For those who are not familiar, Conway's Law is technically not a law but is a widely excepted sociological observation by Melvin Conway. Conway introduced the concept in the paper "How Do Committees Invent?" written in 1967. The observation was dubbed "Conway's Law" and popularized in the seminal book "The Mythical Man Month" by Fred Brooks in 1975. Since that time several studies have been completed by researchers that have found strong evidence to support Conway's observation.
Conway's Law states:
Any Organization that designs a system (defined broadly) will produce a design whose structure is a copy of the organization's communication structure.
At first glance this doesn't seem to apply to the situation at hand, but when we consider Al Shalloway's corollary to Conway's Law:
When development groups change how their development staff are organized, their current application architecture will work against them.
Taking it a bit further, James O. Coplien and Neil B Harrison stated:
If the parts of an organization (e.g., teams, departments, or subdivisions) do not closely reflect the essential parts of the product, or if the relationship between organizations do not reflect the relationships between product parts, then the project will be in trouble... Therefore: Make sure the organization is compatible with the product architecture.
Now we have arrived at the problem at hand. The communication structure of the organization is not in alignment with the architecture of the solution. The communication between the departments is expensive due to a high level of friction and until that issue is addressed the uncomfortable meetings will continue and the customers will continue to be adversely affected.

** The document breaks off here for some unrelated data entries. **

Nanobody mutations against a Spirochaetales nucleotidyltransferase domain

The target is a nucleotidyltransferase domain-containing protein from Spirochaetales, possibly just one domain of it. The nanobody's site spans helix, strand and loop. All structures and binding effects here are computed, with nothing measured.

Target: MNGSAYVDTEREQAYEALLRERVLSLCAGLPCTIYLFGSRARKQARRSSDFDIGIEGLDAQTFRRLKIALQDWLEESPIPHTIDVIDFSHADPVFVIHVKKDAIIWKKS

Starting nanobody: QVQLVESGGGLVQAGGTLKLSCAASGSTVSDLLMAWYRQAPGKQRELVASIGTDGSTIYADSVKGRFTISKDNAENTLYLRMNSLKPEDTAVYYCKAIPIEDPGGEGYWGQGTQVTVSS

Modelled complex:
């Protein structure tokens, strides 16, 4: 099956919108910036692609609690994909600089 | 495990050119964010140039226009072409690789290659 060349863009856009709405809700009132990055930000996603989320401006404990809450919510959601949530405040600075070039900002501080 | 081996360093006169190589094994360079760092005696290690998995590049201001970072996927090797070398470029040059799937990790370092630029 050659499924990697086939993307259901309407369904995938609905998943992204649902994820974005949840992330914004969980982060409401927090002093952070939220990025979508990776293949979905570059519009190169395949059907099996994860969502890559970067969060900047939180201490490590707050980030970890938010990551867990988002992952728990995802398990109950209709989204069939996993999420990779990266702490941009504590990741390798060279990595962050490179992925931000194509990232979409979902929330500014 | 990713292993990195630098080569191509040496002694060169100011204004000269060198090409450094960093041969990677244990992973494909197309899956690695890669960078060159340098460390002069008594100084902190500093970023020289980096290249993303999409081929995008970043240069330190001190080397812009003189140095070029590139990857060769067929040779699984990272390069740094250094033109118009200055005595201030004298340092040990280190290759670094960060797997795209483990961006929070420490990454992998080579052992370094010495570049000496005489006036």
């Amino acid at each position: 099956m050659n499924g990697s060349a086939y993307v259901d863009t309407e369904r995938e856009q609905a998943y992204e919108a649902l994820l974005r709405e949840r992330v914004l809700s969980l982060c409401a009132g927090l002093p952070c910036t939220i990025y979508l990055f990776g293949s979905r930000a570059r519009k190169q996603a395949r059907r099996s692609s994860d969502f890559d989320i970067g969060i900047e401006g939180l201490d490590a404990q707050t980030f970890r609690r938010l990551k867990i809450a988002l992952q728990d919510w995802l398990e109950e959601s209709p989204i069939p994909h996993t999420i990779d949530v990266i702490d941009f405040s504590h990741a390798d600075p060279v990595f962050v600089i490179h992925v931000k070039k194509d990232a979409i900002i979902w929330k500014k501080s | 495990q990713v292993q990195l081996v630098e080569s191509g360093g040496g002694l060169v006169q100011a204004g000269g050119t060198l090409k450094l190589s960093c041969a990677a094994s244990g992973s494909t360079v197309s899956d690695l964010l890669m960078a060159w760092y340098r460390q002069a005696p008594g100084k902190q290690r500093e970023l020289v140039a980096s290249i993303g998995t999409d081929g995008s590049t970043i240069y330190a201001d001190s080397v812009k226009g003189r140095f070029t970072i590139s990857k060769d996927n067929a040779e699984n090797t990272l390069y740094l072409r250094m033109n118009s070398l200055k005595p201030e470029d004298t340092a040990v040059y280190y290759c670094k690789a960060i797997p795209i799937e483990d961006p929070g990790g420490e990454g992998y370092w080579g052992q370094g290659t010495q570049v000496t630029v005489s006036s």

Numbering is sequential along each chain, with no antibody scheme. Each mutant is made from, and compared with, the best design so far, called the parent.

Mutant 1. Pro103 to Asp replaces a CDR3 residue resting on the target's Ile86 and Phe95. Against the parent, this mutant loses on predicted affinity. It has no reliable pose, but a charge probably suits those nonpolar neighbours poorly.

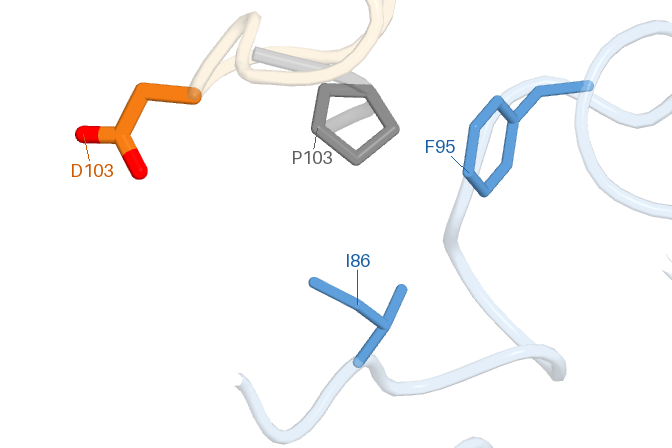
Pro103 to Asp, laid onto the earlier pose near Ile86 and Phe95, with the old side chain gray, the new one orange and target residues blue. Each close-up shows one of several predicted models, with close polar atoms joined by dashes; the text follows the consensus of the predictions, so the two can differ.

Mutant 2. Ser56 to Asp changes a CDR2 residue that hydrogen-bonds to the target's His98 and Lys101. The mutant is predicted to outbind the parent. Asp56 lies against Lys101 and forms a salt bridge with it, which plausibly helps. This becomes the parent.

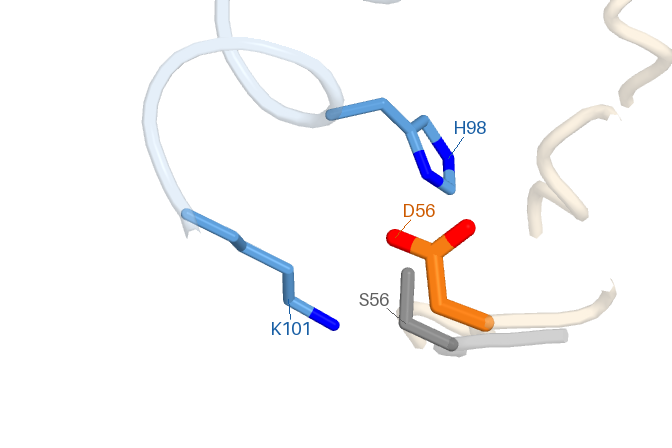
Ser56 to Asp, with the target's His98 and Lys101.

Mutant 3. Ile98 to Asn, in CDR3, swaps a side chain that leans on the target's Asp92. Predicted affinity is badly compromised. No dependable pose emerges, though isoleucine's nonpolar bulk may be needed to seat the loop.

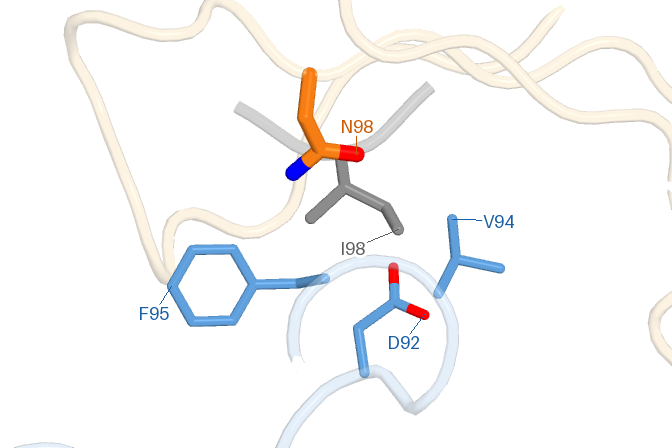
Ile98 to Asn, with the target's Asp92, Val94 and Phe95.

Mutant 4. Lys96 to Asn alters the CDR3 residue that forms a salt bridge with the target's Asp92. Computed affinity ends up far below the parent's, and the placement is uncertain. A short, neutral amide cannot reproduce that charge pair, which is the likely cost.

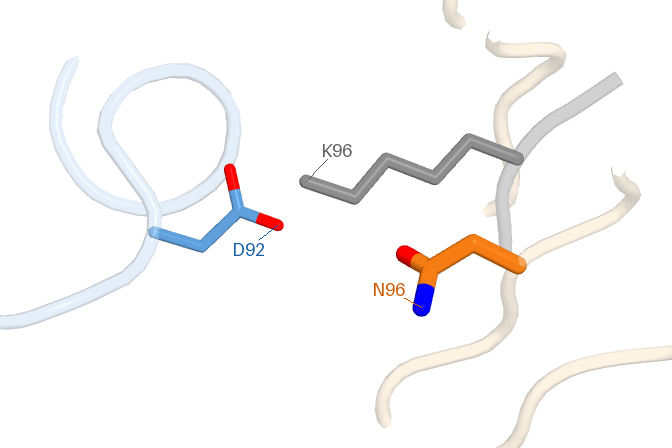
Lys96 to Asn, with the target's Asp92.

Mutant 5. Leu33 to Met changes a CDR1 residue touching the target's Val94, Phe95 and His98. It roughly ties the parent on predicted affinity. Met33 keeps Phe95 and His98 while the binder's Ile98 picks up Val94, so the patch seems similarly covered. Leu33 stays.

Fortunately, Conway's Law helped us both identify the issue and to design a solution that permanently fixes the issue and makes everyone happy. Andy Oram and Greg Wilson suggest the following corollary of Conway's Law in their book "Making Software: What Really Works, and Why We Believe It".
A software system whose structure closely matches its organization’s communication structure works better (defined broadly) than a system whose structure differs from its organization’s communication structure.
Designing a solution meant we first needed to under understand the organizational communication channels. Then we could create a solution that embraces the communication channels while at the same time enforcing master data integrity and attribute level ownership.
The implementation included creating a microsite and a set of microservices to act as a broker of the data to be maintained by both departments. This solution allows edits to specific attributes by the parties who were best informed. The high friction communication between departments is eliminated and the consumers of the data will be enabled to make timely edits to the master data.
An argument can be made that the overall solution is now more complex to maintain. This is might be true however the benefits of a properly executed microservices architecture is that it is loosely coupled with the systems it interfaces with. At some point in the future when the organization restructures or the enterprise systems change microsite could be deleted or modified with relative ease. The added complexity is offset by the benefits of accurate and timely master data.